◆ About this exercise ◆
For this exercise, reproduce the entries below exactly, but only from the line containing "Side-chain changes in" through the line containing "The surface covered", both included.

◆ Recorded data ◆

※ ※ ※

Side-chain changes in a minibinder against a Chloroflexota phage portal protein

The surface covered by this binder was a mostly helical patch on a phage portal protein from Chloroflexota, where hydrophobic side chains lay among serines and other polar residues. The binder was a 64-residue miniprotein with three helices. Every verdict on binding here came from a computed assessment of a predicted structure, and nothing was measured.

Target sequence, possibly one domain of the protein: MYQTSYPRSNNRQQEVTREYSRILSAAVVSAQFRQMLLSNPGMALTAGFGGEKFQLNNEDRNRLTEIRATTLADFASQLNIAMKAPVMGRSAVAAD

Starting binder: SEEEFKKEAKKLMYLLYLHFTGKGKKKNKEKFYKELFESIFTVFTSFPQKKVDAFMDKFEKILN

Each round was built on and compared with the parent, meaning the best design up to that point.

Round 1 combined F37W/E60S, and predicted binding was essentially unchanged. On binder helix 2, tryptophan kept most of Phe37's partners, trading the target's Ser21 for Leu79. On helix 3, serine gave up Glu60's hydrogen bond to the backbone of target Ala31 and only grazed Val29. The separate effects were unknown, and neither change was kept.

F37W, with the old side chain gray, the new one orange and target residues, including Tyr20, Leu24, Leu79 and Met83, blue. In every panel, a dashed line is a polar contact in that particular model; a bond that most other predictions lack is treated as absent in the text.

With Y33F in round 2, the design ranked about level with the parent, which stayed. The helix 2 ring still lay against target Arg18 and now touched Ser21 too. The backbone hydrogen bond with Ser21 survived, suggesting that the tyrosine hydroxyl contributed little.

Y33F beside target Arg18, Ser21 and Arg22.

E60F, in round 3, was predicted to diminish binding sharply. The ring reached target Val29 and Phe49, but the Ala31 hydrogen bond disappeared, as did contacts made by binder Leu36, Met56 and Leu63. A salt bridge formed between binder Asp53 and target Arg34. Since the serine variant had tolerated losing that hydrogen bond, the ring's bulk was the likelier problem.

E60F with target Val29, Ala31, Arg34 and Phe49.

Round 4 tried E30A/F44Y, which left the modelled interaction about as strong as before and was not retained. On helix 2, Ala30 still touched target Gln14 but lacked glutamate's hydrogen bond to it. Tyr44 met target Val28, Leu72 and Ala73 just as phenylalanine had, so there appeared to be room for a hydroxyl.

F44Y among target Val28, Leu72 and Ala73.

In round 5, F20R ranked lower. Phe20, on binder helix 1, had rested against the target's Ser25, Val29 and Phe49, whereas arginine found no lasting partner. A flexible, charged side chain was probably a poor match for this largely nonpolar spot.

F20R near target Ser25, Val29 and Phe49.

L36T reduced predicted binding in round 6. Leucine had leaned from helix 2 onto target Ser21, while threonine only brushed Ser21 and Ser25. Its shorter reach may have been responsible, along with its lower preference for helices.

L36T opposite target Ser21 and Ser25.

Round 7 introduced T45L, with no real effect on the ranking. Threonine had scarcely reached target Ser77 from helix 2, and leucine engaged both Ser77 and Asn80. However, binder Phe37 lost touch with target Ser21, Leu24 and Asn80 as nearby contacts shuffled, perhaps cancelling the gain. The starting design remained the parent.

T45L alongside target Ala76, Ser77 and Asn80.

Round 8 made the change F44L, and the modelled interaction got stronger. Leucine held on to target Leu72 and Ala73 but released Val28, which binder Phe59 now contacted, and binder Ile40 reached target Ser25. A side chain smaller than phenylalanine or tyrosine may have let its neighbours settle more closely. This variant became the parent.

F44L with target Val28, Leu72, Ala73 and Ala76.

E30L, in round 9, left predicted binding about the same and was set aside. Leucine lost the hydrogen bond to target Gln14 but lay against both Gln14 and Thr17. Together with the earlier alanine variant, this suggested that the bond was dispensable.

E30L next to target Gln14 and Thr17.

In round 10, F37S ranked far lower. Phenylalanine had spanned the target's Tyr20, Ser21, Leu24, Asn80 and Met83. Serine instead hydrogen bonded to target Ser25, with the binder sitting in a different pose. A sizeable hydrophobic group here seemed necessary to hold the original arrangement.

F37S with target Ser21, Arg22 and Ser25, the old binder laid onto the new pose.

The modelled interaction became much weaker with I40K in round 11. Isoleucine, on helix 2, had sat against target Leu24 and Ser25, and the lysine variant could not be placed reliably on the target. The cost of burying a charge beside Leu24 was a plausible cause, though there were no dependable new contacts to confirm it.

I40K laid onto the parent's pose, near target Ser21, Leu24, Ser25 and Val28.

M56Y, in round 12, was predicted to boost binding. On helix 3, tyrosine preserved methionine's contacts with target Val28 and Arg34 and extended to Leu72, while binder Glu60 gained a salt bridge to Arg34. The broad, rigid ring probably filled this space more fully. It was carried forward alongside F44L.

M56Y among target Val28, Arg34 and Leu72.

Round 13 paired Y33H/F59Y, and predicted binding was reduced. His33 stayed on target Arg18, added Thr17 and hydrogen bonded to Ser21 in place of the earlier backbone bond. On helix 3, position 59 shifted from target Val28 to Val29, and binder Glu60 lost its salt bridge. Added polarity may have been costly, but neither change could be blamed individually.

※ ※ ※

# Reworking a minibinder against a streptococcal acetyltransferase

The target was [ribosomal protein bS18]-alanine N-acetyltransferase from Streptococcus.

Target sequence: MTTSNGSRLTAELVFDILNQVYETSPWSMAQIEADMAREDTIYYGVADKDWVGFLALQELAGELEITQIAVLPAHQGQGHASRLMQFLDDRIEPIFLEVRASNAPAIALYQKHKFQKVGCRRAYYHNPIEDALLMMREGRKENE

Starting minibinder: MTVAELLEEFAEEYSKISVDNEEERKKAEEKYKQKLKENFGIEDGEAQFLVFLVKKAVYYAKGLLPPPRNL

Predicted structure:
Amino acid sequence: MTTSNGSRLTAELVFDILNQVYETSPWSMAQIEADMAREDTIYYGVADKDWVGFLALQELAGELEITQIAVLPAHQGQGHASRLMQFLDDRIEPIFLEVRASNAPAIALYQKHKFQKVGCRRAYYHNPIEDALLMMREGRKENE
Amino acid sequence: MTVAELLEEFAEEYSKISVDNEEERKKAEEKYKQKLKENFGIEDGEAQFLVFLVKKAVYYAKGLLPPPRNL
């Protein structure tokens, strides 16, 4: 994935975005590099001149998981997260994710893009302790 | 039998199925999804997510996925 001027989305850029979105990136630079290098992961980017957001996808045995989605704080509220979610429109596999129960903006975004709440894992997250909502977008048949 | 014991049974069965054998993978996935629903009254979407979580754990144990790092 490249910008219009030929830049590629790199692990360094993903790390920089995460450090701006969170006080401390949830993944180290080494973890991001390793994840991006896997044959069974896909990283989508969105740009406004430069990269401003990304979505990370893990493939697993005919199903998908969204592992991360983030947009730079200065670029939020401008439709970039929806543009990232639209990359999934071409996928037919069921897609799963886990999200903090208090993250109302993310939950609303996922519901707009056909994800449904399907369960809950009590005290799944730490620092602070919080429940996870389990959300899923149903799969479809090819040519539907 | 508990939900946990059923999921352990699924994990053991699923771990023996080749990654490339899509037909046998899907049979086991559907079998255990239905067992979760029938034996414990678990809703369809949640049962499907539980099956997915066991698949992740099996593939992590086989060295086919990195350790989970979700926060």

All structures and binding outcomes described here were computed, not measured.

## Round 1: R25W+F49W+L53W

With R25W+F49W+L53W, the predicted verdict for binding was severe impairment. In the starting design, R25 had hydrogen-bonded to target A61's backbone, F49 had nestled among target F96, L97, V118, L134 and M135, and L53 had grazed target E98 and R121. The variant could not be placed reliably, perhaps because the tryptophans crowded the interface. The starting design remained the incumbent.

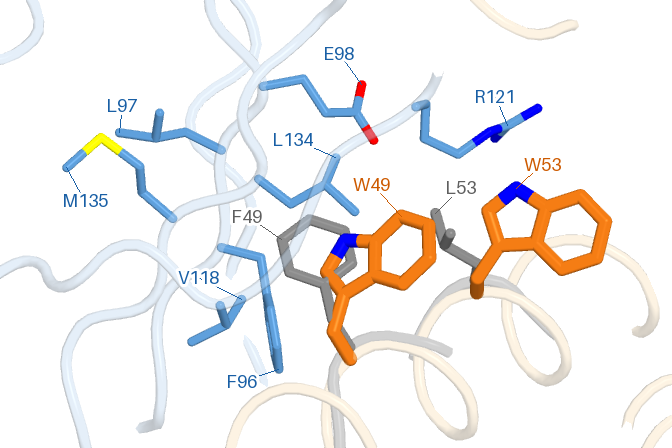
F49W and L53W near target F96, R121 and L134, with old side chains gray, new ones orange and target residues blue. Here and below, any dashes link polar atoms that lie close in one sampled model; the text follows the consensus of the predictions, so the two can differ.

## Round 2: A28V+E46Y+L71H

※ ※ ※

◆ Reply to the task ◆
Side-chain changes in a minibinder against a Chloroflexota phage portal protein

The surface covered by this binder was a mostly helical patch on a phage portal protein from Chloroflexota, where hydrophobic side chains lay among serines and other polar residues. The binder was a 64-residue miniprotein with three helices. Every verdict on binding here came from a computed assessment of a predicted structure, and nothing was measured.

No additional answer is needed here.